An identical donation to Rosendale, also on Oct. 16, also isn’t included in his pre-general or 48-hour reports. Instead, as with James, the donors are listed as individuals. Winsome Leaders II doesn’t show up in Rosendale’s FEC summary.

Housley reported an $18,612 disbursement in an Oct. 26 48-hour report, but has never disclosed how much came from specific individual Winsome Leaders II donors.

“What’s really weird,” Fischer said, “is that the Winsome contributions weren’t reported on the candidates’ 48 hour reports. In the 20 days before an election, candidates must separately report the receipt of all contributions over $1000 within 48 hours.”

He said, “This is the kind of thing that would result in administrative FEC fines.”

JFCs

The role of JFCs in political campaigns has shifted in recent years. Although a 2014 Supreme Court ruling preserved the $5400 cap for giving to individual candidates for primary and general campaigns, it eliminated the cap on how much any one donor could give overall. Now, wealthy donors can give to as many candidates as they want. That made JFCs more attractive as vessels for collecting and distributing funds from big donors.

It also means donors with deep pockets can effectively fund their preferred candidates above the individual limits--by getting other donors to give to them in return for making contributions to their candidates. For example, if a Hawaii donor wanted to give $54,000--ten times the maximum--to their candidate, they could form a JFC with nine other donors and the nine candidates favored by those donors. Each donor could then put in $54,000, and each candidate would get $54,000, without any donor violating the $5,400 cap.
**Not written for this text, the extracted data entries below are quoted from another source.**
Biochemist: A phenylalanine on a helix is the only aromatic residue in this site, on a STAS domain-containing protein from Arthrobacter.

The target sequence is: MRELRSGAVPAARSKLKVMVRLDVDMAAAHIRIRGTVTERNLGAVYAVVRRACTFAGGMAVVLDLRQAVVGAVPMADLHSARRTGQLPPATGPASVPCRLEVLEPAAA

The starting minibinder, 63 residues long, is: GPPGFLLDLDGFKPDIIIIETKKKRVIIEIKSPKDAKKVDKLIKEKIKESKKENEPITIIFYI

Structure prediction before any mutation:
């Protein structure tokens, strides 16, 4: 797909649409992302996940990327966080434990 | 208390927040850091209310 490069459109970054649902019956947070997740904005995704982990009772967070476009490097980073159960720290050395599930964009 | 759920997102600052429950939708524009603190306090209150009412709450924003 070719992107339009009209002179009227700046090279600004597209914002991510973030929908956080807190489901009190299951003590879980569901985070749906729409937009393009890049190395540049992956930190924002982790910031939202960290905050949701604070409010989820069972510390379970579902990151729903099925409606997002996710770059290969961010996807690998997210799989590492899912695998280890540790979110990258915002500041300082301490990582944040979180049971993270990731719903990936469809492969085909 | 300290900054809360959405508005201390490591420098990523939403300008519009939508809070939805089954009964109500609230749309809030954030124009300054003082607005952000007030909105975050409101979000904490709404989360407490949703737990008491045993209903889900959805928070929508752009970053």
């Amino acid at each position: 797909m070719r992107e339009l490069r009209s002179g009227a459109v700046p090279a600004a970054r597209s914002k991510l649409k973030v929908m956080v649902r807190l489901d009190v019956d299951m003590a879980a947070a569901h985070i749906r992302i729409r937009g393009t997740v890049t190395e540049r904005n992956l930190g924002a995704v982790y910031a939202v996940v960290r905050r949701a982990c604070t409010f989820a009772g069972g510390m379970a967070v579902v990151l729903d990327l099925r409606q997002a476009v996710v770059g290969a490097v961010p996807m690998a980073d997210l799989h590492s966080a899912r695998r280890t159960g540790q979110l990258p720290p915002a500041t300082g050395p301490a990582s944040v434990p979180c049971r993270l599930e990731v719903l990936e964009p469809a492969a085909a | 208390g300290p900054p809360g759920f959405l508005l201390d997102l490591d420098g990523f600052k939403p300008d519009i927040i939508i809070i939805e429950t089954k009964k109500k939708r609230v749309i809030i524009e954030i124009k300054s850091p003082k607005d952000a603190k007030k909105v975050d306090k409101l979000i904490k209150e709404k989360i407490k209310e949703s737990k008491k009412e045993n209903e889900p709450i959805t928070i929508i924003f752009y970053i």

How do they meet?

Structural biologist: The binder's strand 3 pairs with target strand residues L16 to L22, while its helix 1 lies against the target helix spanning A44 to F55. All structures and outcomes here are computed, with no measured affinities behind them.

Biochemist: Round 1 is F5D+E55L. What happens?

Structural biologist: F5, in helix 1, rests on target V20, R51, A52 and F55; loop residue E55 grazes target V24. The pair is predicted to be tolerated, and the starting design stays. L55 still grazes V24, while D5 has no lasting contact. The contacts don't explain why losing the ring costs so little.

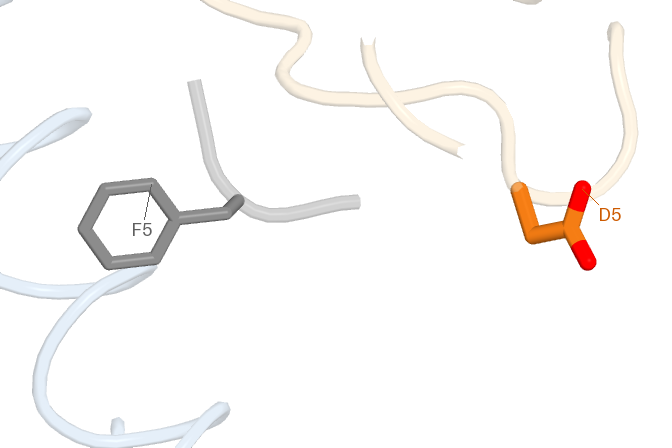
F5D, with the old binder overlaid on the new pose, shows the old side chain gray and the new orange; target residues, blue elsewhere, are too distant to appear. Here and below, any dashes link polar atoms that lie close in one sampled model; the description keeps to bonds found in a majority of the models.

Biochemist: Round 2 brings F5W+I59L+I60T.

JFCs make this considerably easier.

Historically, JFCs have been formed by national parties, or similar candidates pursuing pools of like-minded donors. The FEC does not require JFCs to reveal when they are formed by donors, so the genesis of Winsome Leaders is unclear. At press time, Koch had not returned an email regarding the JFC’s origins and setup.

The first donors to Winsome Leaders, the Ensios, are long-time backers of McSally. And McSally was one of the seven original candidates first named in the initial Winsome Leaders filing. The Ensios, however, had maxed out on their donations to McSally the previous year, giving to her House campaign committee.

Then, in January and February of 2018, after McSally decided to run for the Senate, her House campaign transferred most of its funds to her Senate campaign. The following month, Winsome Leaders was created. Paavo and Ensio donated $16,200 each, which was split among the other six candidates. After the Mumfords began donating in July, money began flowing to McSally on Aug. 1.

Although Winsome Leaders has virtually no public profile compared to some national JFCs, data aggregated by the Center for Responsive Politics at OpenSecrets.org puts Winsome Leaders among the top committees giving to many of its recipient candidates. OpenSecrets ranked Winsome Leaders as one of the top ten committees donating to Blackburn, Cramer, Rosendale, and Hawley. All told, Winsome Leaders I and II report giving just over $300,000 to the ten candidates this year so far.

Emailed on Sunday for comment about Winsome Leaders, Koch had not responded as of press time.